### What is required:
Report each line of the records below that uses the word "with".

☆ ☆ ☆

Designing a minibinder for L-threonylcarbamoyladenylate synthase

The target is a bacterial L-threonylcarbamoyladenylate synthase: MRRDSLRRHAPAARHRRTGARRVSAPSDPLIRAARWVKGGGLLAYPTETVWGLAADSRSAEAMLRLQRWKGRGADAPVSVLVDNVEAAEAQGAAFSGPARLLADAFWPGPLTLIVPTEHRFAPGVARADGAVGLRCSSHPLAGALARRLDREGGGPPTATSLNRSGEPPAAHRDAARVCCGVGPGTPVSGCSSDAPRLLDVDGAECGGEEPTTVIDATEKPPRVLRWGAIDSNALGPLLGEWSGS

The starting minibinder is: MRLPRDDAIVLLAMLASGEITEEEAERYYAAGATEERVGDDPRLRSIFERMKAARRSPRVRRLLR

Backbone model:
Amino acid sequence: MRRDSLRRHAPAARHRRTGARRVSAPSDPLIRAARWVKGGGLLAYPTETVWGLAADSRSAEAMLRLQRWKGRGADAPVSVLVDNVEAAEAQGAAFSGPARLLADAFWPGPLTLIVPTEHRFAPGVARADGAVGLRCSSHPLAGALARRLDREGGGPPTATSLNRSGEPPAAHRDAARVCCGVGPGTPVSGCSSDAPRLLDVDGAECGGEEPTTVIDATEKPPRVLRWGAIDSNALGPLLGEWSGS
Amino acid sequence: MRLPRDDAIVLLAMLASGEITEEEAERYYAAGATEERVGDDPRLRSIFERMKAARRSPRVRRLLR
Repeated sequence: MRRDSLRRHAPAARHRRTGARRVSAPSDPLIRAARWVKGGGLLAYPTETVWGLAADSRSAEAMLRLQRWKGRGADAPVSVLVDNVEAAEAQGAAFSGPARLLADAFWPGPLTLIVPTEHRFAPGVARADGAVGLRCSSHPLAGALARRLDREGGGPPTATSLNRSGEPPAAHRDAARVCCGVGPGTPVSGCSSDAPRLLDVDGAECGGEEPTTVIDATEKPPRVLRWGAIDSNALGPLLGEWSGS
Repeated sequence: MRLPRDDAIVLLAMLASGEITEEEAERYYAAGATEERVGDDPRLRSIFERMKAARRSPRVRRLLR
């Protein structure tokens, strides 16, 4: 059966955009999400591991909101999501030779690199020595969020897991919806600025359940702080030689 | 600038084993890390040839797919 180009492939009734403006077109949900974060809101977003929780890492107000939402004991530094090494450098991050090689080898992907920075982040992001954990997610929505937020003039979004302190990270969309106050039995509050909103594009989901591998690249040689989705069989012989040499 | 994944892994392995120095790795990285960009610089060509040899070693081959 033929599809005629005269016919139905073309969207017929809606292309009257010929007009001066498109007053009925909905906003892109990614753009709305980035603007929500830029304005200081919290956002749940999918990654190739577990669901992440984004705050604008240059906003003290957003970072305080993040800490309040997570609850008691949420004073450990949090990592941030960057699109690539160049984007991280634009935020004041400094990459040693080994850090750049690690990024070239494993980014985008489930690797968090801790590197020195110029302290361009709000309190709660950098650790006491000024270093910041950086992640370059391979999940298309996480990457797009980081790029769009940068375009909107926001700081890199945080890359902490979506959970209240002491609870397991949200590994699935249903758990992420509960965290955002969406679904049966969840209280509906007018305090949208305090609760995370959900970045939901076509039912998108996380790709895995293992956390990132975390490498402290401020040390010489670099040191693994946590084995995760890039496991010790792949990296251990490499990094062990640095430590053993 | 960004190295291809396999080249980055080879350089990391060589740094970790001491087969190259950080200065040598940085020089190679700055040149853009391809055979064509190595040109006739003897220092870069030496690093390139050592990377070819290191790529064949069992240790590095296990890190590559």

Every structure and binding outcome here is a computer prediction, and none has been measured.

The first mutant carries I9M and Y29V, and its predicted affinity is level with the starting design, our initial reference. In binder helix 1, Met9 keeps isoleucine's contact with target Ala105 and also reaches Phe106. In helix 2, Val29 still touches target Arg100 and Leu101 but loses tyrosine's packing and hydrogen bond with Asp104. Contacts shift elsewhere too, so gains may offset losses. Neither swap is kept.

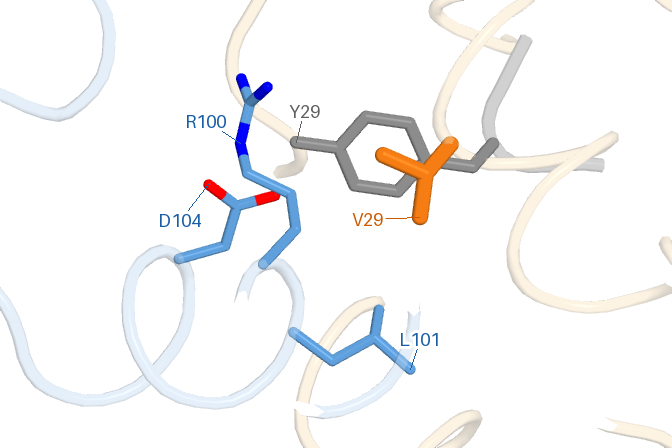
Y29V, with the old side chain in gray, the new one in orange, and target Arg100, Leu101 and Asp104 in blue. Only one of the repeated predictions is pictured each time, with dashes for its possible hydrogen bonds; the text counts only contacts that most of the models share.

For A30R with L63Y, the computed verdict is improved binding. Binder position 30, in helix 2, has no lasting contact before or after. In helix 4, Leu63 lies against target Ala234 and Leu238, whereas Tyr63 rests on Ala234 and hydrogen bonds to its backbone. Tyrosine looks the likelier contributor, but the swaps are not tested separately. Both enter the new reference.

☆ ☆ ☆

### Written solution:
The first mutant carries I9M and Y29V, and its predicted affinity is level with the starting design, our initial reference. In binder helix 1, Met9 keeps isoleucine's contact with target Ala105 and also reaches Phe106. In helix 2, Val29 still touches target Arg100 and Leu101 but loses tyrosine's packing and hydrogen bond with Asp104. Contacts shift elsewhere too, so gains may offset losses. Neither swap is kept.
Y29V, with the old side chain in gray, the new one in orange, and target Arg100, Leu101 and Asp104 in blue. Only one of the repeated predictions is pictured each time, with dashes for its possible hydrogen bonds; the text counts only contacts that most of the models share.
For A30R with L63Y, the computed verdict is improved binding. Binder position 30, in helix 2, has no lasting contact before or after. In helix 4, Leu63 lies against target Ala234 and Leu238, whereas Tyr63 rests on Ala234 and hydrogen bonds to its backbone. Tyrosine looks the likelier contributor, but the swaps are not tested separately. Both enter the new reference.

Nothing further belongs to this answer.